APPENDIX A
AMENDED AND RESTATED ARTICLE 4
OF
OUR CERTIFICATE OF INCORPORATION
Prefatory Note If the Amendment receives the requisite approval of our stockholders,
Article 4 of our Amended and Restated Certificate of Incorporation will read in its entirety as follows:
4. The aggregate number of shares of stock which the Corporation shall have authority to issue is 62,000,000 shares,
consisting of (i) 50,000,000 shares of Class A Common Stock, par value $.01 per share (the Class A Common Stock), (ii) 10,000,000 shares of Class B Common Stock, par value $.01 per share (the Class B
Common Stock), and (iii) 2,000,000 shares of Series Preferred Stock, par value $.01 per share (the Preferred Stock).
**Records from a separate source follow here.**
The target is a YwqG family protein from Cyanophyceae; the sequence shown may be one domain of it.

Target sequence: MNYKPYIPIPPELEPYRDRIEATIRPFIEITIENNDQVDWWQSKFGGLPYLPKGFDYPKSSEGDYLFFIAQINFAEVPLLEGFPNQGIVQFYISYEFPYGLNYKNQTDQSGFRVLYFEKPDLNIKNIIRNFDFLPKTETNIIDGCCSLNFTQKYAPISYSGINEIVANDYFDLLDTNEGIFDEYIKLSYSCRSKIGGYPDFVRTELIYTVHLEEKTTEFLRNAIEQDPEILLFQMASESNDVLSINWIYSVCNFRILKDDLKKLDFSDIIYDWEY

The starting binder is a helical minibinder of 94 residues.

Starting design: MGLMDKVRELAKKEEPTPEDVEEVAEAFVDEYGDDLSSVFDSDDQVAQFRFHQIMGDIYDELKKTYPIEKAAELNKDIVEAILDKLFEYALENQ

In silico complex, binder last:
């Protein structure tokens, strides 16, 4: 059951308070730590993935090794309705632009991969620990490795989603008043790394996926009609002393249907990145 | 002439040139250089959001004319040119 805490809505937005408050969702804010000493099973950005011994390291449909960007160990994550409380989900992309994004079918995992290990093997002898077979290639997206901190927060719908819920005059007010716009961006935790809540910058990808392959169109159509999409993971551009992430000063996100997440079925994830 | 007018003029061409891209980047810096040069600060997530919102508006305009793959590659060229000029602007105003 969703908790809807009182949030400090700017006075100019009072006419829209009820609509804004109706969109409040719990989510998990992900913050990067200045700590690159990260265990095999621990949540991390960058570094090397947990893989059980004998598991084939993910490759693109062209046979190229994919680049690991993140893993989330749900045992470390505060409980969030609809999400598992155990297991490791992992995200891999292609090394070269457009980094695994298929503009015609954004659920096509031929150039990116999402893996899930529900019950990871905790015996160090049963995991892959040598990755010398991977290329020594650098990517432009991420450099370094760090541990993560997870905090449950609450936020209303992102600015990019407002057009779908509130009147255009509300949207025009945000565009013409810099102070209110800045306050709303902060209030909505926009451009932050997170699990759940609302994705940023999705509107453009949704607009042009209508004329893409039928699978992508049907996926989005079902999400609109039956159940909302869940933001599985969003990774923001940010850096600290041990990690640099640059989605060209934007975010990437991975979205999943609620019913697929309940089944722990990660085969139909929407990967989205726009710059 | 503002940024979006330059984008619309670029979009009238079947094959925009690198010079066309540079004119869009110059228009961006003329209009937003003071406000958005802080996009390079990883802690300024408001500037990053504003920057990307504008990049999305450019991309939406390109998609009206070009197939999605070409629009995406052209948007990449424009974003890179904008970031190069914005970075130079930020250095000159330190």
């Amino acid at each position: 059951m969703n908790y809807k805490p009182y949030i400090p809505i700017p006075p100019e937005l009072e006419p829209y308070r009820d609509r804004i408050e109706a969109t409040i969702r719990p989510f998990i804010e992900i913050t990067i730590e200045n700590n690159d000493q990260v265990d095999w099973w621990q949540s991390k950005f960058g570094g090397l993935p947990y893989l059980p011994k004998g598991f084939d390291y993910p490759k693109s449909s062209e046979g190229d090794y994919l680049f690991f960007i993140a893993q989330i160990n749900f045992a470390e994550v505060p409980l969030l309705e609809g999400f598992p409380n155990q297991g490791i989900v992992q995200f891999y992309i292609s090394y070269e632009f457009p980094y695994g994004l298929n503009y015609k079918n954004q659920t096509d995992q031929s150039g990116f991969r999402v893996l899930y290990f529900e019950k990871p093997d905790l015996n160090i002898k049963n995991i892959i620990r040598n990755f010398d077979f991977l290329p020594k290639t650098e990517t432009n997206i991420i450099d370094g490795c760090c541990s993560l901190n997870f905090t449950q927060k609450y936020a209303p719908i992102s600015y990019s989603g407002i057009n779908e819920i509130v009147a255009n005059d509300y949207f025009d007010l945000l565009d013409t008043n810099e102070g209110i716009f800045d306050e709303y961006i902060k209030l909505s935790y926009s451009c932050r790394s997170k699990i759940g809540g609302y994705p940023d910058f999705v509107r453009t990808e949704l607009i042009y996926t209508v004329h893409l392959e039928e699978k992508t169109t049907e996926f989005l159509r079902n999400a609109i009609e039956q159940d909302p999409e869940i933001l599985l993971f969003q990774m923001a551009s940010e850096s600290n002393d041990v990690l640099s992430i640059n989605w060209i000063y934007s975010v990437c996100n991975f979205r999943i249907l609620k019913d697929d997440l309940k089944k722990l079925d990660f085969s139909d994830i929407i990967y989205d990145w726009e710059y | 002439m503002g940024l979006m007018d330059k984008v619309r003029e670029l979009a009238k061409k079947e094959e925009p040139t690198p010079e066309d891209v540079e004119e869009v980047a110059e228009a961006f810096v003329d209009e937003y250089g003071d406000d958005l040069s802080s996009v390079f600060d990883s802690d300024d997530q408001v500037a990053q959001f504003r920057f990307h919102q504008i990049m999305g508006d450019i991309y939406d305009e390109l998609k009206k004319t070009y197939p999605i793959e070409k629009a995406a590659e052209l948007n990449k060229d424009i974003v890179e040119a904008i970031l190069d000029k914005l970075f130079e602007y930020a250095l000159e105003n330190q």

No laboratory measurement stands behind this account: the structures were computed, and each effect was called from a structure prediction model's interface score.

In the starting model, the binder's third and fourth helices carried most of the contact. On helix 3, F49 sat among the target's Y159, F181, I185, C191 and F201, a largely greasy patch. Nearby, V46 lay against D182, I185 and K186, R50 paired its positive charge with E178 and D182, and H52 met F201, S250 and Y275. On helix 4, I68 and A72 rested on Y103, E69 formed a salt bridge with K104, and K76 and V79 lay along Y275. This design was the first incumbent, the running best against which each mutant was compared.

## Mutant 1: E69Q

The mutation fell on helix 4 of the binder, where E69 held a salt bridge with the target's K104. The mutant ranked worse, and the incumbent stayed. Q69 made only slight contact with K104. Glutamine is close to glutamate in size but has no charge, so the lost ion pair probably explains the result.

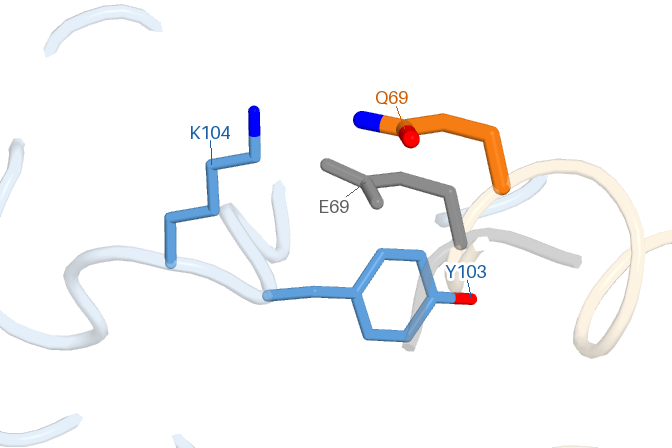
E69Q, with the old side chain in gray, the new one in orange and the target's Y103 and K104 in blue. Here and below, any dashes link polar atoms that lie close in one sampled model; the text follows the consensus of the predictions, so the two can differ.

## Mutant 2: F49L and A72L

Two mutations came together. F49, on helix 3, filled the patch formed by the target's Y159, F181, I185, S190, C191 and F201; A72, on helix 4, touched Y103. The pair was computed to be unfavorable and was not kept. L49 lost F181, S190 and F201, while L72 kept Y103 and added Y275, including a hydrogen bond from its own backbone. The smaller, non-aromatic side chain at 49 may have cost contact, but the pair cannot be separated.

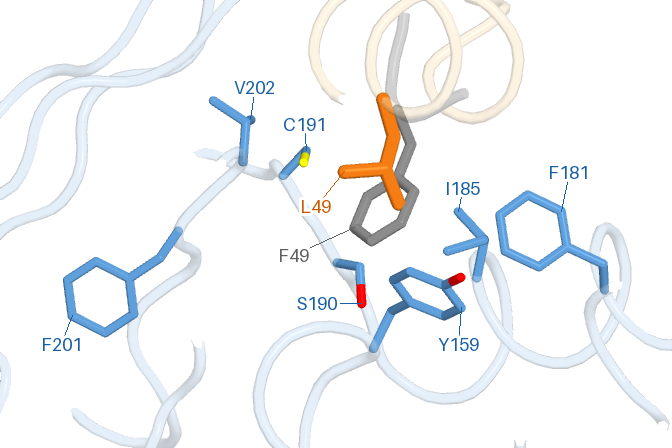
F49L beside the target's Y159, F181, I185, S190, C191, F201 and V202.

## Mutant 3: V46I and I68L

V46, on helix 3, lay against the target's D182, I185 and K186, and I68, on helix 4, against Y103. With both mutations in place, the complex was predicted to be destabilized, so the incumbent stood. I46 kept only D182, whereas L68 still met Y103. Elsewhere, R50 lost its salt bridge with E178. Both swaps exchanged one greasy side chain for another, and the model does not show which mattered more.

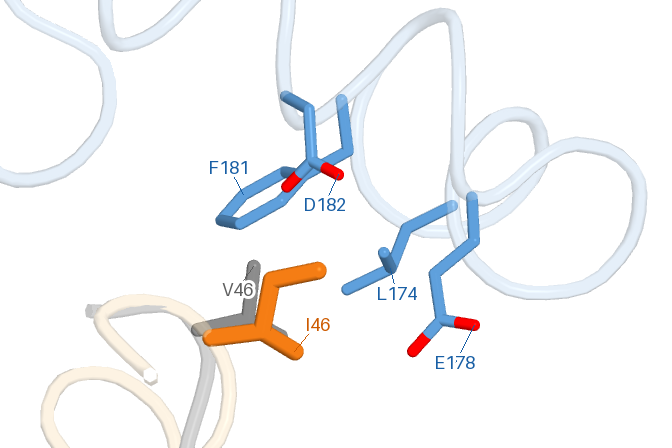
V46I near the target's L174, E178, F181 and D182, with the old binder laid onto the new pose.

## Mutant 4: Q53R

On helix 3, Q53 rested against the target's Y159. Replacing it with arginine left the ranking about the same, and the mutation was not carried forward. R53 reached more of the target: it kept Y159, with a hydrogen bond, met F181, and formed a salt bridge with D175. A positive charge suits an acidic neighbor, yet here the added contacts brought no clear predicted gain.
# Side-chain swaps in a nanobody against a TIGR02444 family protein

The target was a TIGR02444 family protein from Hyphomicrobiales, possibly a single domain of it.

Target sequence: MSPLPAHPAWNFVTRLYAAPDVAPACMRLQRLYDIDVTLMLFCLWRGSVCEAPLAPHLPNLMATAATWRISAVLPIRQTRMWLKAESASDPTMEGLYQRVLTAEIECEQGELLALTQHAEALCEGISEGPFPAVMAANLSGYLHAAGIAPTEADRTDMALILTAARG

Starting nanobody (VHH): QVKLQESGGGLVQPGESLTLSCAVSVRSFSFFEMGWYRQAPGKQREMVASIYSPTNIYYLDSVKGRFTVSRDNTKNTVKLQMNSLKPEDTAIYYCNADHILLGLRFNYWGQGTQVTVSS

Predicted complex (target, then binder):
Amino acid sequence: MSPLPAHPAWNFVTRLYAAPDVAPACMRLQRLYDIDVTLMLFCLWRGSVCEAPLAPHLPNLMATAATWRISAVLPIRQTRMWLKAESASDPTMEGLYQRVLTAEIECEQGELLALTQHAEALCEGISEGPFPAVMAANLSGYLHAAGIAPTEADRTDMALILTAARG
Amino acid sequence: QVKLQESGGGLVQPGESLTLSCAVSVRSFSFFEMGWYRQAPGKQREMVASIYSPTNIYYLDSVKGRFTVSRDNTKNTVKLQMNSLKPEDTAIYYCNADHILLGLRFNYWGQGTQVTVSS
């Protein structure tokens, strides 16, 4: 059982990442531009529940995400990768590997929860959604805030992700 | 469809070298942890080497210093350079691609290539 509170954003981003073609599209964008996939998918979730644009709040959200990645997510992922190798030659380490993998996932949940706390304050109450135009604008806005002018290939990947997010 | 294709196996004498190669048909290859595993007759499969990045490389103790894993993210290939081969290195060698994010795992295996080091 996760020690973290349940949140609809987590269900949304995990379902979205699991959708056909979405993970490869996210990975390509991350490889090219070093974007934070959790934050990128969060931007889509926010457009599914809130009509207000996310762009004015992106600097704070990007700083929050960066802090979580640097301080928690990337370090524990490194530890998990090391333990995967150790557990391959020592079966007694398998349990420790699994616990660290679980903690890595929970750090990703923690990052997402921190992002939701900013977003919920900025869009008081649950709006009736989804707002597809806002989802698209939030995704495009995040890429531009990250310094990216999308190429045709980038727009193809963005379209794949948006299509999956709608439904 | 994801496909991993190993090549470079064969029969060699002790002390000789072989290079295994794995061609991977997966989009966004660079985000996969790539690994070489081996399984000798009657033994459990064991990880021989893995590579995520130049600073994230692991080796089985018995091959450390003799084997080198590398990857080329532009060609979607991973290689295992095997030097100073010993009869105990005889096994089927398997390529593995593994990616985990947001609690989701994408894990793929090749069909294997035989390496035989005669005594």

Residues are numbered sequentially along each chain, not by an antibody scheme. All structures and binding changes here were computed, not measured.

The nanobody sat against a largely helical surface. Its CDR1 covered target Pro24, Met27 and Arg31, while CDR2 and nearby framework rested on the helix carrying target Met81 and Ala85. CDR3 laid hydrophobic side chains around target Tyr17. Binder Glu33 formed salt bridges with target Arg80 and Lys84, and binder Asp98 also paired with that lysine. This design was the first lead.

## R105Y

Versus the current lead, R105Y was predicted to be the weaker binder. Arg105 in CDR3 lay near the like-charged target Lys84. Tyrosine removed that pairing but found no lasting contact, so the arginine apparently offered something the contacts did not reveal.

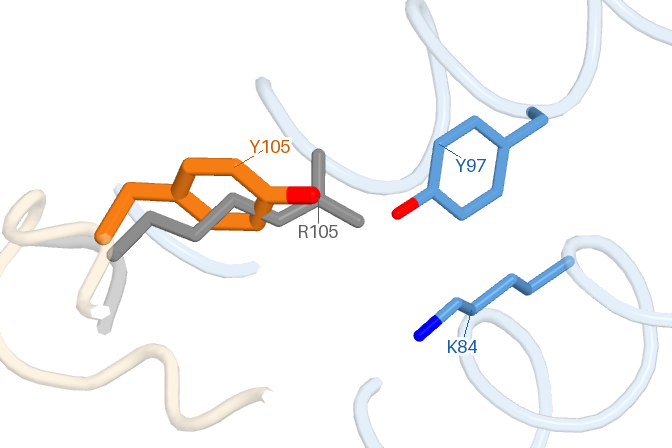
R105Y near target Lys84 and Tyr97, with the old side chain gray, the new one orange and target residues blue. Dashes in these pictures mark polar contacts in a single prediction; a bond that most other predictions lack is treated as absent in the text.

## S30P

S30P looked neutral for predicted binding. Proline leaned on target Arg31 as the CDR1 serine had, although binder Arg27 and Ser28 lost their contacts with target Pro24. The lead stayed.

(a) The powers, preferences and rights and the qualifications, limitations and restrictions of the Class A Common
Stock and the Class B Common Stock, respectively, shall be as follows:
(i) Except as otherwise
required by law or as otherwise provided in this Article 4, each share of Class A Common Stock and each share of Class B Common Stock shall be of equal rank and shall have identical powers, preferences, qualifications, limitations,
restrictions and other rights.
(ii) Except as otherwise required by law or as otherwise provided in
the Corporations Certificate of Incorporation, with respect to all matters upon which the stockholders of the Corporation are entitled to vote, each holder of Class A Common Stock shall be entitled to
one-tenth
of one vote for each share of Class A Common Stock held and each holder of Class B Common Stock shall be entitled to one vote for each share of Class B Common Stock held. Except as
otherwise required by the DGCL or the Corporations Certificate of Incorporation, the holders of Class A Common Stock and the holders of Class B Common Stock shall vote together as a single class on all matters to be voted upon by the
stockholders of the Corporation.
(iii) Each share of Class A Common Stock outstanding at the
time of the declaration of any dividend or other distribution payable in cash upon the shares of Class B Common Stock shall be entitled to a dividend or distribution payable at the same time and to stockholders of record on the same date in an
amount at least 10% greater than any cash dividend declared upon each share of Class B Common Stock. Each share of Class A Common Stock and Class B Common Stock shall be equal in respect to dividends or other distributions payable in
shares of capital stock provided that such dividends or distributions may be made (1) in shares of Class A Common Stock to the holders of Class A Common Stock and in shares of Class B Common Stock to the holders of Class B
Common Stock, (2) in shares of Class A Common Stock to the holders of Class A Common Stock and to the holders of Class B Common Stock or (3) in any other authorized class or series of capital stock to the holders of
Class A Common Stock and to the holders of Class B Common Stock.
(iv) Except as otherwise
specifically provided under clause (a)(iii) above, the Corporation shall not split, divide or combine the shares of Class A Common Stock or Class B Common Stock unless, at the same time, the Corporation splits, divides or combines, as
the case may be, the shares of both the Class A Common Stock and the Class B Common Stock in the same proportion and manner.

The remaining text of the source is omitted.